British employers with EU operations still feel NIS2 indirectly. For example, a UK headquarters may receive vendor questionnaires from an EU subsidiary in scope. Consequently, NIS2 regulations affect any HR or payroll provider handling EU worker data. In turn, dual-track readiness becomes the safer path for international employers.
Vendor questionnaires: what inbound clients now ask
Inbound clients send detailed questionnaires before contracting an HR or payroll provider. Typically, they ask about certifications, sub-processors, breach history, and data residency. Furthermore, NIS2 compliance now sits at the top of these forms. Therefore, HR vendors should prepare a single, current security pack that answers most questions in advance.
Common questionnaire topics include ISO 27001 status, GDPR Article 32 controls, NIS2 readiness, encryption methods, MFA coverage, employee awareness training, the sub-processor list, and incident response timelines. Because questionnaires repeat similar themes, a well-maintained trust pack saves weeks per deal.
How Octagon helps you stay NIS2 compliant
Octagon Professionals International supports inbound employers with HR, payroll, and EOR services aligned to NIS2 expectations. Specifically, we maintain documented controls, GDPR-aligned data processing, and tested incident response procedures. Additionally, our 38+ years of experience and 20+ nationalities mean we understand cross-border duties for both Dutch and UK employers.
Octagon reduces three concrete risks: regulatory exposure under NIS2 regulations, contract delays from failed vendor checks, and reputational harm from supply chain incidents. Meanwhile, you keep full control over salary, benefits, and working arrangements. For tailored guidance on NIS2 requirements in your contracts, reach our team at info@octagon.nl.

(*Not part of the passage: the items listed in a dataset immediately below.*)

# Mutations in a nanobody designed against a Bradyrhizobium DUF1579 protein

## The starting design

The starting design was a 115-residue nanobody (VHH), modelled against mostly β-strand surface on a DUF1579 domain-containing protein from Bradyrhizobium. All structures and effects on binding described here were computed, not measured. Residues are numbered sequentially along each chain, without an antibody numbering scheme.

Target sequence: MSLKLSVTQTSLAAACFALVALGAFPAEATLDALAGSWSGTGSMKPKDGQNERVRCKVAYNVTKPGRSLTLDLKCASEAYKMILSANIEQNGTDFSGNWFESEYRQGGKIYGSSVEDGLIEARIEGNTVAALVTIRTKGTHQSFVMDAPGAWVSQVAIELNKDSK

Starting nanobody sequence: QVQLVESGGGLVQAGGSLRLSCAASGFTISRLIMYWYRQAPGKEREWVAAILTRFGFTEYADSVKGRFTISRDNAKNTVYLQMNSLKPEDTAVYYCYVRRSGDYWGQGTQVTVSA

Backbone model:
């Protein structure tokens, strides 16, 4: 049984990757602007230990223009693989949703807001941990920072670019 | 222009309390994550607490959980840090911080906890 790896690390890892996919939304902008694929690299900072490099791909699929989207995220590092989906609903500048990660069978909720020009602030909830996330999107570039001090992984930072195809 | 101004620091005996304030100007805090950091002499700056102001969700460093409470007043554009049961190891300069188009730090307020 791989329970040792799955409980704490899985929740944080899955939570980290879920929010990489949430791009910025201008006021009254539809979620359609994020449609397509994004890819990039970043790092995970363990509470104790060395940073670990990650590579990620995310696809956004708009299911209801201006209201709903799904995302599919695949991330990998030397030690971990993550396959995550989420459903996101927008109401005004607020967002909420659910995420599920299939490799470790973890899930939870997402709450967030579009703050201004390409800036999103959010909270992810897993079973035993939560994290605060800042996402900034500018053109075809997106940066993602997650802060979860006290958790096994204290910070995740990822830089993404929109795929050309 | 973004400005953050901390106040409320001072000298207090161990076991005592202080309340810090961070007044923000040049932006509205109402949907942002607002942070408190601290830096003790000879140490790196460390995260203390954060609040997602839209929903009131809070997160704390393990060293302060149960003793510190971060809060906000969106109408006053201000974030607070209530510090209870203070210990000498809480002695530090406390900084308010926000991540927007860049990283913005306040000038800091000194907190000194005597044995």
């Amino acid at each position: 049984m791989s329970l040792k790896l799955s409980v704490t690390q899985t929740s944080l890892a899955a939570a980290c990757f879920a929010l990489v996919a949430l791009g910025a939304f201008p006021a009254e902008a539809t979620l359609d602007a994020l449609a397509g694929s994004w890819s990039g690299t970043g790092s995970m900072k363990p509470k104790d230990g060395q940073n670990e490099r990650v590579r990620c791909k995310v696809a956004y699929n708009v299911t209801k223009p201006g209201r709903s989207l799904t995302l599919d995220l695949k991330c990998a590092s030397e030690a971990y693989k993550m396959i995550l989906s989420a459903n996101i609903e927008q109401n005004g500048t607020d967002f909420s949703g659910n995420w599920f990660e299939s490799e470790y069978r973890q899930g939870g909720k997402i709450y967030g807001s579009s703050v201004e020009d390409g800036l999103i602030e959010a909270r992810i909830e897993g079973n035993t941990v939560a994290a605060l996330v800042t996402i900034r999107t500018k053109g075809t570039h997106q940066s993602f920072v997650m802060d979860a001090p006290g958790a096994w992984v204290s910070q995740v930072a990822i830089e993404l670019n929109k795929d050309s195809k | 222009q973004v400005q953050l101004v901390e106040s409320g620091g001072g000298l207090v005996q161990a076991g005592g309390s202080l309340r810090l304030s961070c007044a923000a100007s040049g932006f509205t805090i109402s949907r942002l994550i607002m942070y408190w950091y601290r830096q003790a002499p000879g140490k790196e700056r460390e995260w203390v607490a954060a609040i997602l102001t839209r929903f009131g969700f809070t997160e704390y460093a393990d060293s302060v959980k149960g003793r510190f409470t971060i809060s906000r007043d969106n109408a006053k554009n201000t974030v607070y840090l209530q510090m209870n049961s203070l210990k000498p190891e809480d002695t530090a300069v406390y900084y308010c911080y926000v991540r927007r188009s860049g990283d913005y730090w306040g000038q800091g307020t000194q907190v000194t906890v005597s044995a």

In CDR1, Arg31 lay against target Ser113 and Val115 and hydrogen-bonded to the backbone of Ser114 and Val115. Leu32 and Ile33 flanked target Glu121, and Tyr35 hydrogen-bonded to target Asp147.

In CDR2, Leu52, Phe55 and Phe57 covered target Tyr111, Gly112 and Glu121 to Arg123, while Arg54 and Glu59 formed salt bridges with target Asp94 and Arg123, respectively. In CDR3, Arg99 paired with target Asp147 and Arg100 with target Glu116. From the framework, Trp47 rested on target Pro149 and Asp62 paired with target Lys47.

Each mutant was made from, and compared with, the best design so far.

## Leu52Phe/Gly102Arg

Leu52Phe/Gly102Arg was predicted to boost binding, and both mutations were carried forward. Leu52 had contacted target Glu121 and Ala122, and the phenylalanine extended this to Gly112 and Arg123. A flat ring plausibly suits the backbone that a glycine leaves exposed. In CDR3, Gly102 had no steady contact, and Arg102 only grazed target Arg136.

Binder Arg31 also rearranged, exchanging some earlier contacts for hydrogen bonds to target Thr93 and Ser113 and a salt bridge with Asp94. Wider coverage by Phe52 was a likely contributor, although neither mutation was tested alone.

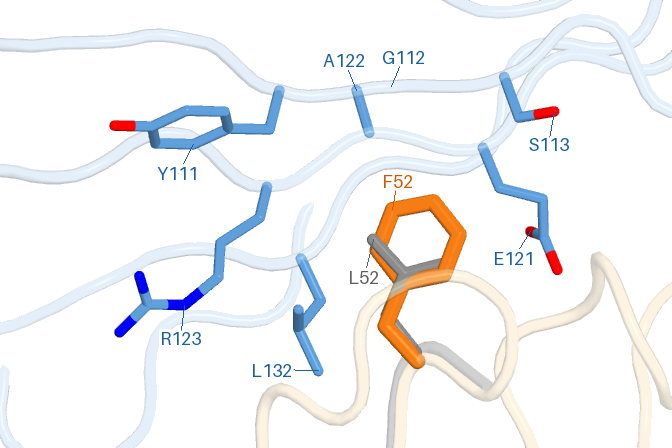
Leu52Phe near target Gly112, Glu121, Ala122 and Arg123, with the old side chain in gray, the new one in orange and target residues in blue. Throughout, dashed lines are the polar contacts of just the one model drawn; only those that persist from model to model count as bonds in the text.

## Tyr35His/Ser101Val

Frequently asked questions
What is NIS2 in simple terms?
NIS2 is the EU’s updated cybersecurity directive, formally Directive (EU) 2022/2555. It expands earlier rules to more sectors and stricter duties. The directive obliges essential and important entities to manage cyber risk, train staff, and report incidents. Suppliers, including HR providers, feel its impact through client contracts.
Who needs NIS2 compliance?
NIS2 compliance applies to medium and large entities across 18 critical sectors in the EU. These include healthcare, banking, energy, transport, and digital services. HR and payroll vendors rarely qualify directly. However, they often inherit duties through vendor questionnaires from clients that fall in scope.
What are the main NIS2 requirements?
NIS2 requirements cover ten measures: risk management, incident handling, continuity, supply chain security, system security, access control, cryptography, asset management, awareness training, and vulnerability disclosure. Therefore, HR vendors should document each control, test them yearly, and brief staff often.
Does NIS2 UK exist?
A direct NIS2 UK regime does not exist, because the United Kingdom is outside the EU. Still, the UK NIS regulations remain in force, and the Cyber Security and Resilience Bill aims to align with NIS2 themes. UK HR providers serving EU clients should prepare for both regimes.
When did the NIS2 regulation enter force?
The NIS2 regulation entered force across the EU on 16 January 2023. Member States had until 17 October 2024 to transpose it. The Netherlands chose the Cyberbeveiligingswet route, expected to take legal effect during 2025-2026 once parliamentary processing completes.